WHO Minta Negara Kaya Tak Pesan Vaksin Covid untuk Booster
Direktur Jenderal Organisasi Kesehatan Dunia (WHO) Tedros Adhanom meminta negara-negara kaya untuk tidak memesan vaksin Covid-19 tambahan atau booster untuk penduduk yang telah diinokulasi.
Sebab, kata dia, masih banyak negara lain yang belum menerima vaksin Covid-19.
"Kesenjangan global dalam pasokan vaksin Covid-19 sangat tidak seimbang dan tak merata. Beberapa negara dan wilayah sebenarnya memesan jutaan dosis booster, sebelum negara lain memiliki pasokan untuk memvaksinasi pekerja kesehatan mereka dan yang paling rentan," kata Tedros Senin (12/7) mengutip Reuters.
Tedros berkata merebaknya varian Delta di banyak negara menyebabkan lonjakan infeksi Covid-19 dan angka kematian. Bahkan ada negara yang belum menerima dosis vaksin yang cukup untuk melindungi petugas kesehatannya.
Tedros mengatakan produsen vaksin Pfizer dan Moderna berencana memberikan suntikan booster di negara yang tingkat vaksinasinya tinggi.
Pekan lalu, Pfizer juga meminta regulator Amerika Serikat untuk mengesahkan dosis vaksin boosternya, berdasarkan bukti risiko infeksi yang lebih besar enam bulan usai disuntik.

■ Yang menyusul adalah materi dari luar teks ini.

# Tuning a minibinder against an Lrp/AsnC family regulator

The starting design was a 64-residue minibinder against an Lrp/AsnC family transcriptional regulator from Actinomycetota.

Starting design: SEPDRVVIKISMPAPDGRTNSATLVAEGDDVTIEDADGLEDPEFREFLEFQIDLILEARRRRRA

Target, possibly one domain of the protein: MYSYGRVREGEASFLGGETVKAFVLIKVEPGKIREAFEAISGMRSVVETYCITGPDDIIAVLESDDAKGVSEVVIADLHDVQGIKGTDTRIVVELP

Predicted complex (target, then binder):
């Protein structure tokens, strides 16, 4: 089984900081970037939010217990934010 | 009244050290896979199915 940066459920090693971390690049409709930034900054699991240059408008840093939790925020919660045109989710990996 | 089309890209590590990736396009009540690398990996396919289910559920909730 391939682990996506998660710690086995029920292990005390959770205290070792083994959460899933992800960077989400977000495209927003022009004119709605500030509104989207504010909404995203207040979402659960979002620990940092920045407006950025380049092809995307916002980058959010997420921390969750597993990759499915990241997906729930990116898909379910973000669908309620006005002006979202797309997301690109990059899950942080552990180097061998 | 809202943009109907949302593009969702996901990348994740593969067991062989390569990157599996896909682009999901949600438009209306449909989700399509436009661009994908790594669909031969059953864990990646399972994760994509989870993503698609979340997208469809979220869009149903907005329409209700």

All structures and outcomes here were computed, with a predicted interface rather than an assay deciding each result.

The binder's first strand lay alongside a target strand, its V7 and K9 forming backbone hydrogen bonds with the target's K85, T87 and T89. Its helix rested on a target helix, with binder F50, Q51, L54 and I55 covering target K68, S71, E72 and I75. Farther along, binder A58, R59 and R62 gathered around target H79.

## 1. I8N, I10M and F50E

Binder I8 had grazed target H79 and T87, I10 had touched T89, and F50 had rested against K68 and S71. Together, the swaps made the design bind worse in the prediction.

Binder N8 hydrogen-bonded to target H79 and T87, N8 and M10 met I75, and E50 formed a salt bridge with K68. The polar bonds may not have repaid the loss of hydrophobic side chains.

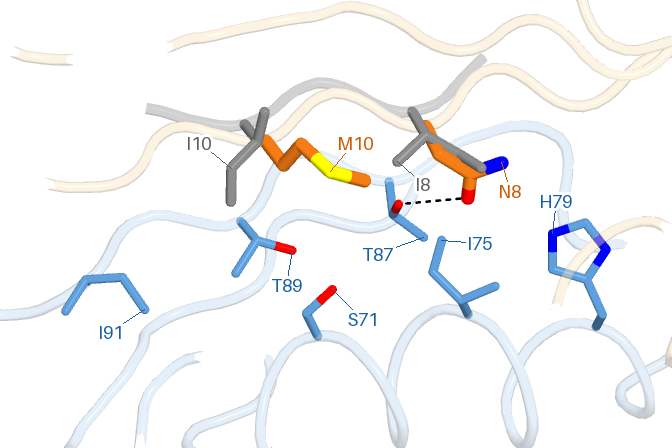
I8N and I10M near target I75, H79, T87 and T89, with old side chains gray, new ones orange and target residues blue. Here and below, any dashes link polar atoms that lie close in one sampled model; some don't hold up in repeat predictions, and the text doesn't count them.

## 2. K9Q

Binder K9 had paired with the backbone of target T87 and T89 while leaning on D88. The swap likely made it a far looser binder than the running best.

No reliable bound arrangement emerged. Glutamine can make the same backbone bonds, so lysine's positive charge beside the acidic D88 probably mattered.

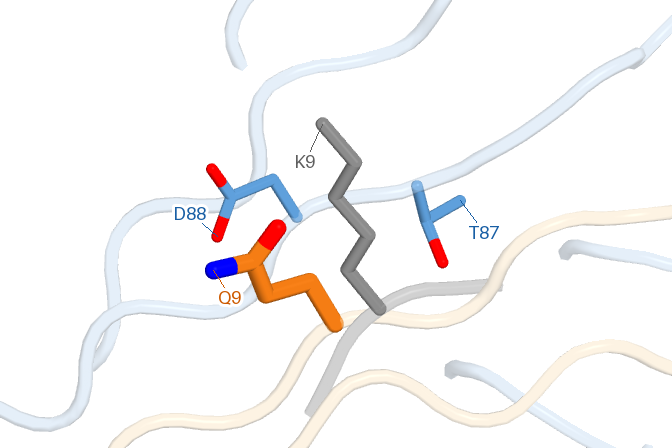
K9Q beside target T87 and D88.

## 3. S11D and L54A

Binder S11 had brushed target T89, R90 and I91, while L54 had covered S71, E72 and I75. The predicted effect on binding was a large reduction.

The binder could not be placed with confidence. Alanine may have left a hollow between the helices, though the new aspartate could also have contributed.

Seharusnya, lanjut Tedros, mereka mengarahkan dosisnya ke program berbagi vaksin, COVAX terutama untuk negara berpenghasilan menengah dan miskin.
Sementara itu, Kepala ilmuwan WHO, Soumya Swaminathan, mengatakan bahwa mereka belum melihat bukti yang menunjukkan suntikan vaksin booster diperlukan untuk yang sudah menerima vaksin penuh.
"Harus berdasarkan ilmu pengetahuan dan data, bukan pada masing-masing perusahaan yang menyatakan bahwa vaksin mereka perlu diberikan sebagai dosis booster," ucapnya.
Senada, kepala program kedaruratan WHO, Mike Ryan mengecam tindakan tersebut, jika tetap mengizinkan negara kaya menggunakan vaksin booster.
"Saat ini, kami mengutuk ratusan juta orang karena tak memiliki perlindungan." katanya.
Padahal, menurutnya masih banyak orang-orang rentan yang sekarat tanpa vaksin di tempat lain.
"Kami akan melihat masa lalu dengan rasa marah, dan kami akan menengok ke belakang dengan rasa malu," ujarnya.
"Ini adalah orang-orang yang ingin memiliki kue dan memakannya, dan kemudian mereka ingin membuat kue lagi dan memakannya juga," ucap Mike.